**Aim of the task**
Line by line, repeat the material below exactly and leave the images out.

** Opening Data for processing block **

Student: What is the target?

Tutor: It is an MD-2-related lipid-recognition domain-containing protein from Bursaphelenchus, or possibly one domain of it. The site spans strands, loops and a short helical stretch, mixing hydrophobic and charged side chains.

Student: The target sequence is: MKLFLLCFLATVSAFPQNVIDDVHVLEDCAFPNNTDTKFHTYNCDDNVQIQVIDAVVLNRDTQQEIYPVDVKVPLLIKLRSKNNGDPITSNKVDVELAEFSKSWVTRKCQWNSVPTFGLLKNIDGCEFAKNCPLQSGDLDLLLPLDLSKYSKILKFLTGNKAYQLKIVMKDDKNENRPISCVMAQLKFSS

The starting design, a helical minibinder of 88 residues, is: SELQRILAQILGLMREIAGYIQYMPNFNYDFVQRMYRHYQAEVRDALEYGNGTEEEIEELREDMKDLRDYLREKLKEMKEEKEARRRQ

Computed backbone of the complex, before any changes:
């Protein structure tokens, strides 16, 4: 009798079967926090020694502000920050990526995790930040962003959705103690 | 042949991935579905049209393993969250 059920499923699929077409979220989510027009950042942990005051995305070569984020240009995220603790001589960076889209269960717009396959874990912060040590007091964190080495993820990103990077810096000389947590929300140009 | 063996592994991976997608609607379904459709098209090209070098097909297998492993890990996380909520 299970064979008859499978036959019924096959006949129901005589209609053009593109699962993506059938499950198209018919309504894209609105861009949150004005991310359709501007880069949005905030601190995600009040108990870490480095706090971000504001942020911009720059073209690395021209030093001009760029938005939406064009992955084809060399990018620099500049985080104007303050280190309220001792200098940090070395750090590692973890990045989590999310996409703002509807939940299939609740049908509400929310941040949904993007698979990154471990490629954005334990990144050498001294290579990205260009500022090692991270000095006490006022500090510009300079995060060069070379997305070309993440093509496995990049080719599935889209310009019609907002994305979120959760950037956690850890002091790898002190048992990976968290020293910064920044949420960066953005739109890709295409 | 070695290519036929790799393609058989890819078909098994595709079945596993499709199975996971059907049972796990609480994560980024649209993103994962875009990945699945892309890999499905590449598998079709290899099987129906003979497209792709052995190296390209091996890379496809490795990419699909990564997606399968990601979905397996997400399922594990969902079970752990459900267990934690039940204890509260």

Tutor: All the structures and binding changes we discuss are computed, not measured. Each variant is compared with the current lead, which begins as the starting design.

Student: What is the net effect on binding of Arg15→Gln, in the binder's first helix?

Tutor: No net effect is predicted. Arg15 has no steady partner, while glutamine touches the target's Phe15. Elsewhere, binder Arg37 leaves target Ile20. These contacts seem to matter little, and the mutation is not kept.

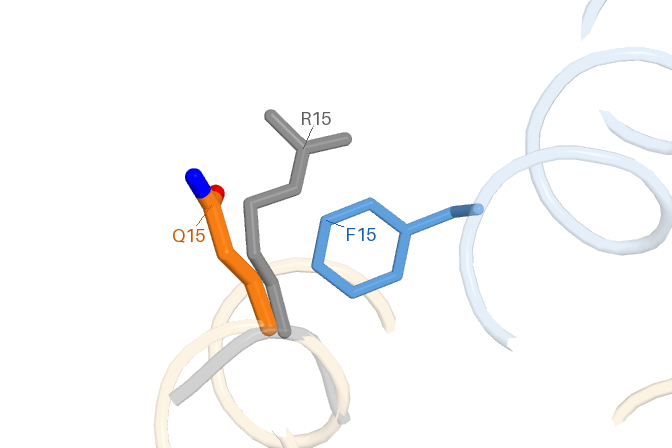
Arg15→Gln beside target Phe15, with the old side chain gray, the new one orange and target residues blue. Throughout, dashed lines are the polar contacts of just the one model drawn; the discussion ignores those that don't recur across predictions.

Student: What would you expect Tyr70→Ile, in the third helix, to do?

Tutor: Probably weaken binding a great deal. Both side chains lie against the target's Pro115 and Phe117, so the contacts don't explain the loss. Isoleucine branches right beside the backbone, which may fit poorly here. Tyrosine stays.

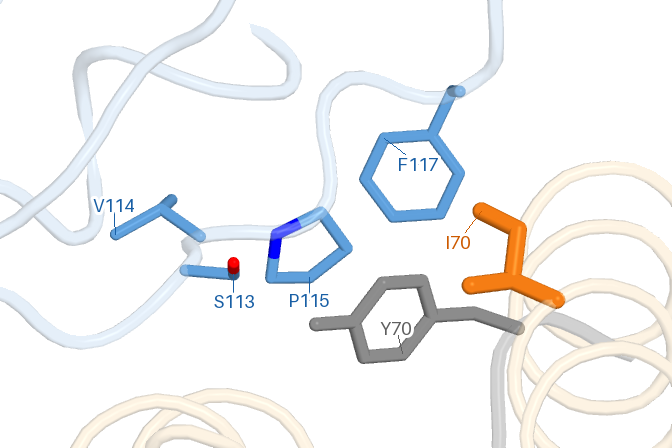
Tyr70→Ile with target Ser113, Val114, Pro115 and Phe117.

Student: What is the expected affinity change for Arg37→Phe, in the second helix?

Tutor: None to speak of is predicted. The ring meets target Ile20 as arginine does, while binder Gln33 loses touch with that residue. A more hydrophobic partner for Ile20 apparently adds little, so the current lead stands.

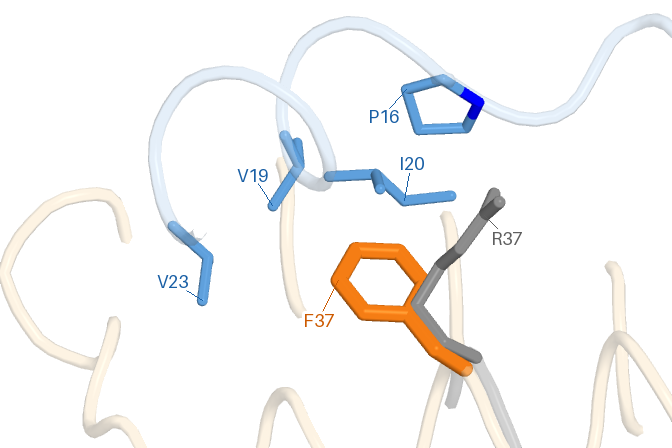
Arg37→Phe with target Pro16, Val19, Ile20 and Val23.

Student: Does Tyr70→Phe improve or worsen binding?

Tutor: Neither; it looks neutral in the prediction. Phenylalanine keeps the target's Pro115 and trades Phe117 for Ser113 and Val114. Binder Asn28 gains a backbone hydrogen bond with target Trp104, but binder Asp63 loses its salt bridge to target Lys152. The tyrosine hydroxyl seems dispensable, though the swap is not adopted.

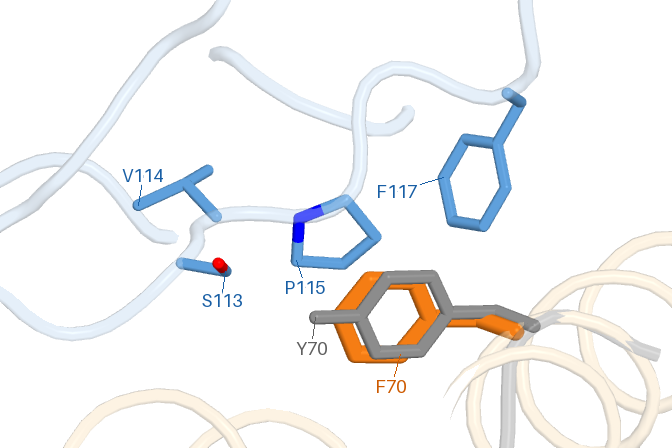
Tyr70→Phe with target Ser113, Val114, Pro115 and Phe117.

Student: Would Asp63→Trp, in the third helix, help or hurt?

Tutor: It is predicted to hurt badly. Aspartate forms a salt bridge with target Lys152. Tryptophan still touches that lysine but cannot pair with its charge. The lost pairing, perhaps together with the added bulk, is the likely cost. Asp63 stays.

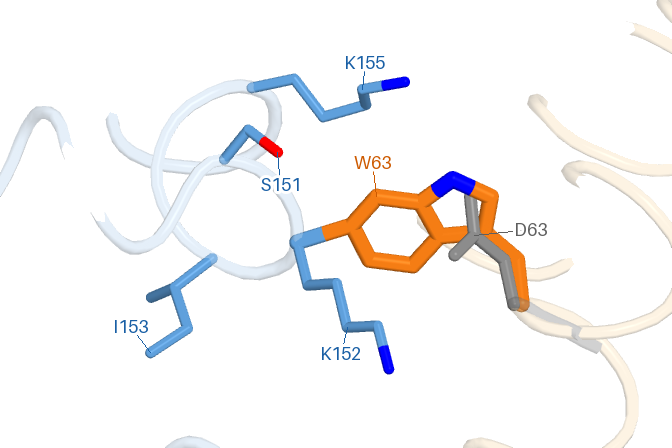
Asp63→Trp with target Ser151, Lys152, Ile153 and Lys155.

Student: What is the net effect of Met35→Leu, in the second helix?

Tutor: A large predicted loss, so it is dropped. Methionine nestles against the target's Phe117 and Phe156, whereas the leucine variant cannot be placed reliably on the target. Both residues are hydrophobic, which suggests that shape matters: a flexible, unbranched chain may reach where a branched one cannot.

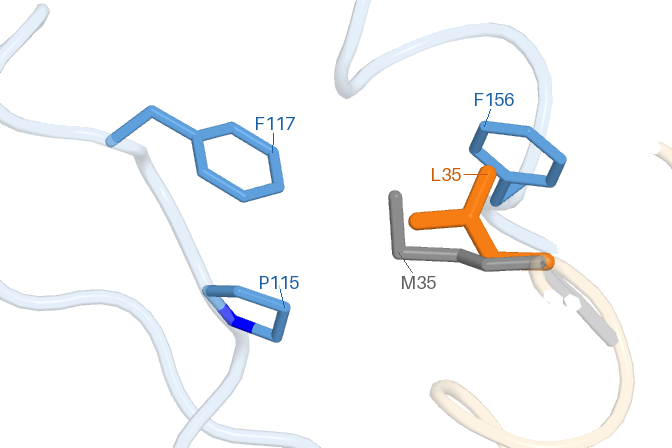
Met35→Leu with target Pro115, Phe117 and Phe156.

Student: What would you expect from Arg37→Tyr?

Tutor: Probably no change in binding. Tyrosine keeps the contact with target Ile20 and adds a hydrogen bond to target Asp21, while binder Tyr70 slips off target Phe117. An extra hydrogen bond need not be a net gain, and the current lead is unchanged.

** Closing Data for processing block **

**Worked solution**
Student: What is the target?

Tutor: It is an MD-2-related lipid-recognition domain-containing protein from Bursaphelenchus, or possibly one domain of it. The site spans strands, loops and a short helical stretch, mixing hydrophobic and charged side chains.

Student: The target sequence is: MKLFLLCFLATVSAFPQNVIDDVHVLEDCAFPNNTDTKFHTYNCDDNVQIQVIDAVVLNRDTQQEIYPVDVKVPLLIKLRSKNNGDPITSNKVDVELAEFSKSWVTRKCQWNSVPTFGLLKNIDGCEFAKNCPLQSGDLDLLLPLDLSKYSKILKFLTGNKAYQLKIVMKDDKNENRPISCVMAQLKFSS

The starting design, a helical minibinder of 88 residues, is: SELQRILAQILGLMREIAGYIQYMPNFNYDFVQRMYRHYQAEVRDALEYGNGTEEEIEELREDMKDLRDYLREKLKEMKEEKEARRRQ

Computed backbone of the complex, before any changes:
């Protein structure tokens, strides 16, 4: 009798079967926090020694502000920050990526995790930040962003959705103690 | 042949991935579905049209393993969250 059920499923699929077409979220989510027009950042942990005051995305070569984020240009995220603790001589960076889209269960717009396959874990912060040590007091964190080495993820990103990077810096000389947590929300140009 | 063996592994991976997608609607379904459709098209090209070098097909297998492993890990996380909520 299970064979008859499978036959019924096959006949129901005589209609053009593109699962993506059938499950198209018919309504894209609105861009949150004005991310359709501007880069949005905030601190995600009040108990870490480095706090971000504001942020911009720059073209690395021209030093001009760029938005939406064009992955084809060399990018620099500049985080104007303050280190309220001792200098940090070395750090590692973890990045989590999310996409703002509807939940299939609740049908509400929310941040949904993007698979990154471990490629954005334990990144050498001294290579990205260009500022090692991270000095006490006022500090510009300079995060060069070379997305070309993440093509496995990049080719599935889209310009019609907002994305979120959760950037956690850890002091790898002190048992990976968290020293910064920044949420960066953005739109890709295409 | 070695290519036929790799393609058989890819078909098994595709079945596993499709199975996971059907049972796990609480994560980024649209993103994962875009990945699945892309890999499905590449598998079709290899099987129906003979497209792709052995190296390209091996890379496809490795990419699909990564997606399968990601979905397996997400399922594990969902079970752990459900267990934690039940204890509260």

Tutor: All the structures and binding changes we discuss are computed, not measured. Each variant is compared with the current lead, which begins as the starting design.

Student: What is the net effect on binding of Arg15→Gln, in the binder's first helix?

Tutor: No net effect is predicted. Arg15 has no steady partner, while glutamine touches the target's Phe15. Elsewhere, binder Arg37 leaves target Ile20. These contacts seem to matter little, and the mutation is not kept.

Arg15→Gln beside target Phe15, with the old side chain gray, the new one orange and target residues blue. Throughout, dashed lines are the polar contacts of just the one model drawn; the discussion ignores those that don't recur across predictions.

Student: What would you expect Tyr70→Ile, in the third helix, to do?

Tutor: Probably weaken binding a great deal. Both side chains lie against the target's Pro115 and Phe117, so the contacts don't explain the loss. Isoleucine branches right beside the backbone, which may fit poorly here. Tyrosine stays.

Tyr70→Ile with target Ser113, Val114, Pro115 and Phe117.

Student: What is the expected affinity change for Arg37→Phe, in the second helix?

Tutor: None to speak of is predicted. The ring meets target Ile20 as arginine does, while binder Gln33 loses touch with that residue. A more hydrophobic partner for Ile20 apparently adds little, so the current lead stands.

Arg37→Phe with target Pro16, Val19, Ile20 and Val23.

Student: Does Tyr70→Phe improve or worsen binding?

Tutor: Neither; it looks neutral in the prediction. Phenylalanine keeps the target's Pro115 and trades Phe117 for Ser113 and Val114. Binder Asn28 gains a backbone hydrogen bond with target Trp104, but binder Asp63 loses its salt bridge to target Lys152. The tyrosine hydroxyl seems dispensable, though the swap is not adopted.

Tyr70→Phe with target Ser113, Val114, Pro115 and Phe117.

Student: Would Asp63→Trp, in the third helix, help or hurt?

Tutor: It is predicted to hurt badly. Aspartate forms a salt bridge with target Lys152. Tryptophan still touches that lysine but cannot pair with its charge. The lost pairing, perhaps together with the added bulk, is the likely cost. Asp63 stays.

Asp63→Trp with target Ser151, Lys152, Ile153 and Lys155.

Student: What is the net effect of Met35→Leu, in the second helix?

Tutor: A large predicted loss, so it is dropped. Methionine nestles against the target's Phe117 and Phe156, whereas the leucine variant cannot be placed reliably on the target. Both residues are hydrophobic, which suggests that shape matters: a flexible, unbranched chain may reach where a branched one cannot.

Met35→Leu with target Pro115, Phe117 and Phe156.

Student: What would you expect from Arg37→Tyr?

Tutor: Probably no change in binding. Tyrosine keeps the contact with target Ile20 and adds a hydrogen bond to target Asp21, while binder Tyr70 slips off target Phe117. An extra hydrogen bond need not be a net gain, and the current lead is unchanged.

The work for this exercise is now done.